L'élégance du hérisson - Muriel Barbery

Derrière les apparences
Note :

   Comme elle le dit elle-même, Renée, 54 ans, est en tout point l'archétype de la concierge : elle est vieille, laide, petite, grassouillette et cultive à souhaits des abords revêches. Elle exerce ses fonctions, depuis près de vingt-sept ans, dans cet immeuble bourgeois de la rue de Grenelle à Paris où elle entretient à loisir l'image disgracieuse que se fait généralement l'opinion qui pense que« les concierges regardent interminablement la télé pendant que leurs gros chats sommeillent et que le vestibule de l'immeuble doit sentir le pot-au-feu, la soupe aux choux ou le cassoulet des familles. » Effectivement, Renée a un gros chat qu'elle appelle Léon (en hommage à Tolstoï), allume invariablement sa télé sur TF1 en poussant le son (mais ne la regarde jamais) et revient chaque jour de son marché avec les fanes de légumes dépassant ostensiblement de son cabas.
   
   En réalité, à force de duplicité, Renée dissimule à merveille une insoupçonnable érudition. Férue de philosophie et de littérature, elle se passionne aussi pour le cinéma japonais dans un univers tout intérieur qu'elle camoufle derrière une rusticité d'apparat. Ayant grandi dans un milieu rural peu ouvert à toute forme de culture autre que celle de la terre et pourvue d'un physique peu flatteur, elle s'est construite alors bien à l'abri des autres et de leurs incompréhensions. Ainsi a t-elle vécu jusque-là « cinquante-quatre ans de clandestinité et de triomphes muets dans l'intérieur capitonné d'un esprit esseulé » feignant d'être niaise et rustre pour mieux se préserver.
   
   Parallèlement, dans cet immeuble aisé, les locataires (député, ancien ministre…) sont quant à eux assez proches de leur propre caricature. Enfermés pour certains dans les rouages du snobisme, ils peuvent être indifférents, voire parfois méprisants envers le « petit personnel ». Pourtant, il y a parmi eux la petite Paloma (12 ans) qui déverse à l'encontre de l'univers qui l'entoure de bien acerbes diatribes. Elle est en pleine rébellion contre son milieu qu'elle juge désespérément superficiel, désolant et en a même quelques idées suicidaires.
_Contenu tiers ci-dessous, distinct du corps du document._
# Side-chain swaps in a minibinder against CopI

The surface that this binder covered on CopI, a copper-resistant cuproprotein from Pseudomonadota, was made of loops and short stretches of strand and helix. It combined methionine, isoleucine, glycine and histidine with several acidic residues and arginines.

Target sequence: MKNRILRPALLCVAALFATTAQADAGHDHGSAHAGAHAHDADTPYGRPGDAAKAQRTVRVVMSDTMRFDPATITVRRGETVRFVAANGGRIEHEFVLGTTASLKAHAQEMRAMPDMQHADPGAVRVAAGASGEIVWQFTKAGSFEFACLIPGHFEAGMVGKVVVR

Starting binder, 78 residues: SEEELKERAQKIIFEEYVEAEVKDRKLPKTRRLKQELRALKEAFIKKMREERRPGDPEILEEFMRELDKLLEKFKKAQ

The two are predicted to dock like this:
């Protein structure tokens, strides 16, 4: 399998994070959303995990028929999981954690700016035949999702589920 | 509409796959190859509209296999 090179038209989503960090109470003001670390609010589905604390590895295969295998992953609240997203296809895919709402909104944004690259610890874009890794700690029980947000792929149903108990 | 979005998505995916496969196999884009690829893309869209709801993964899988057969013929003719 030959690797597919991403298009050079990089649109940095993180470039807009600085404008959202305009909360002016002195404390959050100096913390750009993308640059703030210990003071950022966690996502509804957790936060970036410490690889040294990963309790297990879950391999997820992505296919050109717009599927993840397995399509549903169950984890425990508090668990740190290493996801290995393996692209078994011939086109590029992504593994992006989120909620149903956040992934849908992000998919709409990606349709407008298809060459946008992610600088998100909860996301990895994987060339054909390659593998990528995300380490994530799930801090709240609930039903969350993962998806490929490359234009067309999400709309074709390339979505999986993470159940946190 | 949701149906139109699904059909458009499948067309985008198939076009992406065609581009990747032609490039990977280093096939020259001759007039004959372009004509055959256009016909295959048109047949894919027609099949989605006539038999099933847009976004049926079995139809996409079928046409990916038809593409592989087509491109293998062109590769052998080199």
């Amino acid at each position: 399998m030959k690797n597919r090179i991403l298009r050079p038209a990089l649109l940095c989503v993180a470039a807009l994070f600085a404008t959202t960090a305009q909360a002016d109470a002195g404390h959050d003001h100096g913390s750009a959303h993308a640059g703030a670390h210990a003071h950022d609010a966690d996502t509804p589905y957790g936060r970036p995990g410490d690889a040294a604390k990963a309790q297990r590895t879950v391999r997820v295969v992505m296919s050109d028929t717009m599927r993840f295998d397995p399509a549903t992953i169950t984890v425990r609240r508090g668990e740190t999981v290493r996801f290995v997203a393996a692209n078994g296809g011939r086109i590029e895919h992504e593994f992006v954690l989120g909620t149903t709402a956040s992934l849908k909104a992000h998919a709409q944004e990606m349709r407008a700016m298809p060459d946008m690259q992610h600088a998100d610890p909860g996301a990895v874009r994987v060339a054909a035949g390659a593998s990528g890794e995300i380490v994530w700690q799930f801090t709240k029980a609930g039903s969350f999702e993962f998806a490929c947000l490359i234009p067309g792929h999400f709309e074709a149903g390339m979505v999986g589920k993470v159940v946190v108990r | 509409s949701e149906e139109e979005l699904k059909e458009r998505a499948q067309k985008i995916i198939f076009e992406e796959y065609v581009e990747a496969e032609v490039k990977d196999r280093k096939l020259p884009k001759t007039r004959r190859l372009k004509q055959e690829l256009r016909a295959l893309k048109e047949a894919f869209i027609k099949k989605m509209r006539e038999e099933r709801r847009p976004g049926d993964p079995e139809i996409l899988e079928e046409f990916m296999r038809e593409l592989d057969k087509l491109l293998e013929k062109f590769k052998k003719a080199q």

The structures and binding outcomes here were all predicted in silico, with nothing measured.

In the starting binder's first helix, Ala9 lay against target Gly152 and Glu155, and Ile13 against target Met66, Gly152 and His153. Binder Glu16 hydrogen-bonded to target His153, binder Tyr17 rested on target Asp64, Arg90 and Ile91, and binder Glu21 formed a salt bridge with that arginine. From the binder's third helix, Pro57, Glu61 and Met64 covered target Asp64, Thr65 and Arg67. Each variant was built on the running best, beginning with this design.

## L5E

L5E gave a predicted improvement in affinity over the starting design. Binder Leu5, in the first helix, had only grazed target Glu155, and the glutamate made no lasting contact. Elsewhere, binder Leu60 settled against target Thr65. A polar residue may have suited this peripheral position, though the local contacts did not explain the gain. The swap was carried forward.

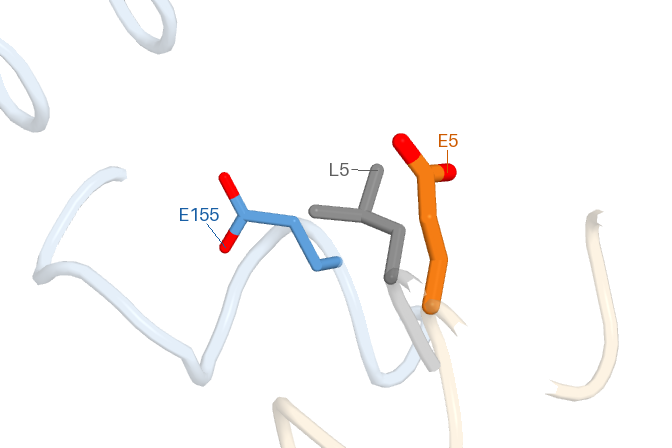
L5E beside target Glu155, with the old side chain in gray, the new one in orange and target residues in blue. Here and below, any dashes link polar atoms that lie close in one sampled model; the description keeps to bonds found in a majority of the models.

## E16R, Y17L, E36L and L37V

Aussi, par cette forme de précocité qui est sienne, elle a bien su percevoir la double personnalité de Renée. « Mme Michel, elle a l'élégance du hérisson : à l'extérieur elle est bardée de piquants, une vraie forteresse, mais j'ai l'intuition qu'à l'intérieur, elle est aussi simplement raffinée que les hérissons, qui sont des petites bêtes faussement indolentes, farouchement solitaires et terriblement élégantes. »
   
   Le livre se construit alors au gré de ces deux voix, alternant les réflexions perspicaces de Renée et celles de Paloma, beaucoup plus cyniques encore, qu'elle consigne dans son journal.
   Ainsi va la vie au 7 rue de Grenelle avec ses petites anecdotes du quotidien et les monologues de ces deux solitudes vont bon train. Les jours se succèdent avec leur lot de banalités exaspérantes jusqu'à l'arrivée d'un nouveau locataire japonais qui va bouleverser bien des habitudes. À lui seul, en toute simplicité, il incarne « un bienfaiteur céleste, un baume miraculeux contre les certitudes du destin. »
   
   De toute évidence, l'auteure aime la belle écriture et ce dernier livre le prouve joliment. Le style est dense, consistant et pourtant la lecture coule allégrement. Le lecteur ne peut que se régaler. Il y aurait juste quelques chapitres d'envolées philosophiques qui m'ont semblé un peu poussés, à la limite de la caricature, tant ils m'ont paru sibyllins et pas toujours très utiles si ce n'est de prouver l'érudition du narrateur. Pour ma part, je n'émettais aucun doute à ce niveau, mais bon… Il s'agit en tout cas d'un livre fort agréable, une histoire pleine de belles réparties sur des milieux sociaux qui s'entrechoquent sans pour autant sombrer dans les sarcasmes virulents. Une « gentille » satire sociale.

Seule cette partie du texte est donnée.